Action item:
Find the string "charge" in the listing and report every line that has it.
[Start of Attachment]
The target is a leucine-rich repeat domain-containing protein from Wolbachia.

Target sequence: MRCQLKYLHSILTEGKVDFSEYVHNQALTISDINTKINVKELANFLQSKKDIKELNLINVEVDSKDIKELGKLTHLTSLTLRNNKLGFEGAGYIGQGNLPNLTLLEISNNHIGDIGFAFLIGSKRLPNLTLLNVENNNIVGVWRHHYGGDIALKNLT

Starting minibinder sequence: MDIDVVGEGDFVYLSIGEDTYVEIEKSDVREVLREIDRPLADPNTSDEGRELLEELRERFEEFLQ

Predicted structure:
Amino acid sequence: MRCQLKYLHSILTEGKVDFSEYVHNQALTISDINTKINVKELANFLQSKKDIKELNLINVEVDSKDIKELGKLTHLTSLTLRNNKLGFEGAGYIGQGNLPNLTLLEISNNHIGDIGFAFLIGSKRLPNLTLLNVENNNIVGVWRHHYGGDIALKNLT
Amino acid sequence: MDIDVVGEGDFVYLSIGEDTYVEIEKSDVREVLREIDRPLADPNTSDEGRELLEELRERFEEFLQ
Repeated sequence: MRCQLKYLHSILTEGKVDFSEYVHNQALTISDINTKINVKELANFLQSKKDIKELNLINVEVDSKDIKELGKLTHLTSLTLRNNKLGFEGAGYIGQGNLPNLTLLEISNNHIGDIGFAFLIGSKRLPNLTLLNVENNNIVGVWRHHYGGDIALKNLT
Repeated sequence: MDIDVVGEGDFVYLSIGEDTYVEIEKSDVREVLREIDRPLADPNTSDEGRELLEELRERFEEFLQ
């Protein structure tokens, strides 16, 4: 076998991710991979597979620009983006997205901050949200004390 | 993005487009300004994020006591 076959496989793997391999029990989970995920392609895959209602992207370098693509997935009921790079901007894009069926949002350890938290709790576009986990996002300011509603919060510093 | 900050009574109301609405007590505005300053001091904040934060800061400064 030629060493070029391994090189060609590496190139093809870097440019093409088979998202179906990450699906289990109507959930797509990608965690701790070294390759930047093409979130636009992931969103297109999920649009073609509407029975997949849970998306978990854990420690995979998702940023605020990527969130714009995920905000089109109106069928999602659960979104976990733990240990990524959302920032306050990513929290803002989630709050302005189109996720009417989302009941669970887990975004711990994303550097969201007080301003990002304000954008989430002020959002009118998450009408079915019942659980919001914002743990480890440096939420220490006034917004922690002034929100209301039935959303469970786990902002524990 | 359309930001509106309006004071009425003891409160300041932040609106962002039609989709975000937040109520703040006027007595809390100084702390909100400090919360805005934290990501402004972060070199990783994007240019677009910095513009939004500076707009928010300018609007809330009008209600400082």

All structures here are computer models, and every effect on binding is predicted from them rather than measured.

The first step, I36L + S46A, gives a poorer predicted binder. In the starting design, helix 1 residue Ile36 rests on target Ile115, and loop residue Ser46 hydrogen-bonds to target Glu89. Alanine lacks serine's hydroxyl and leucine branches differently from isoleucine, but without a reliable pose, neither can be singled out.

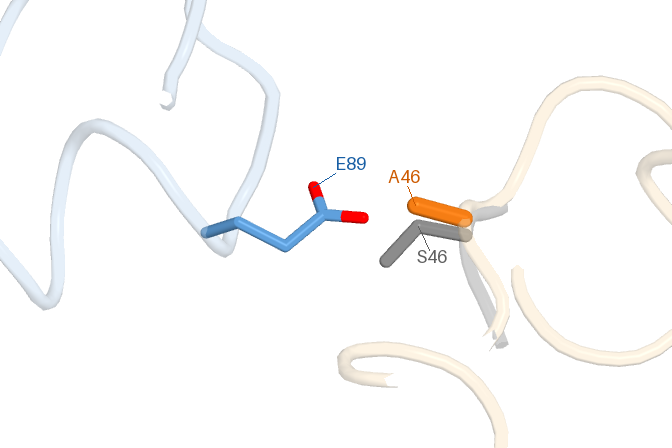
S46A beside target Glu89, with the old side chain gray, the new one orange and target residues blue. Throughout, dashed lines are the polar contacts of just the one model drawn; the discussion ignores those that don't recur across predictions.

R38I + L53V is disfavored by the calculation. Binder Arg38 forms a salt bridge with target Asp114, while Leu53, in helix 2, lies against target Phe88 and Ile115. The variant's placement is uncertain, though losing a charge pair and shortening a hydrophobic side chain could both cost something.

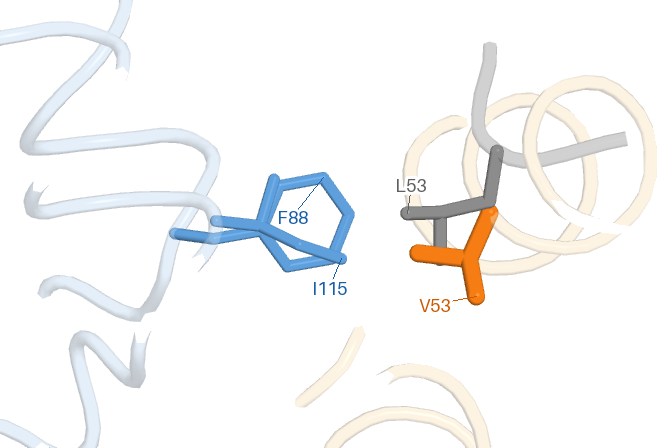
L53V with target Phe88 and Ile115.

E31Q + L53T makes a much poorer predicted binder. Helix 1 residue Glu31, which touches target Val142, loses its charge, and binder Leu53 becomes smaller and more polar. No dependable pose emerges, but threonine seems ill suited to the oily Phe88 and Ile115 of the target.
[End of Attachment]
Output for this exercise:
R38I + L53V is disfavored by the calculation. Binder Arg38 forms a salt bridge with target Asp114, while Leu53, in helix 2, lies against target Phe88 and Ile115. The variant's placement is uncertain, though losing a charge pair and shortening a hydrophobic side chain could both cost something.
E31Q + L53T makes a much poorer predicted binder. Helix 1 residue Glu31, which touches target Val142, loses its charge, and binder Leu53 becomes smaller and more polar. No dependable pose emerges, but threonine seems ill suited to the oily Phe88 and Ile115 of the target.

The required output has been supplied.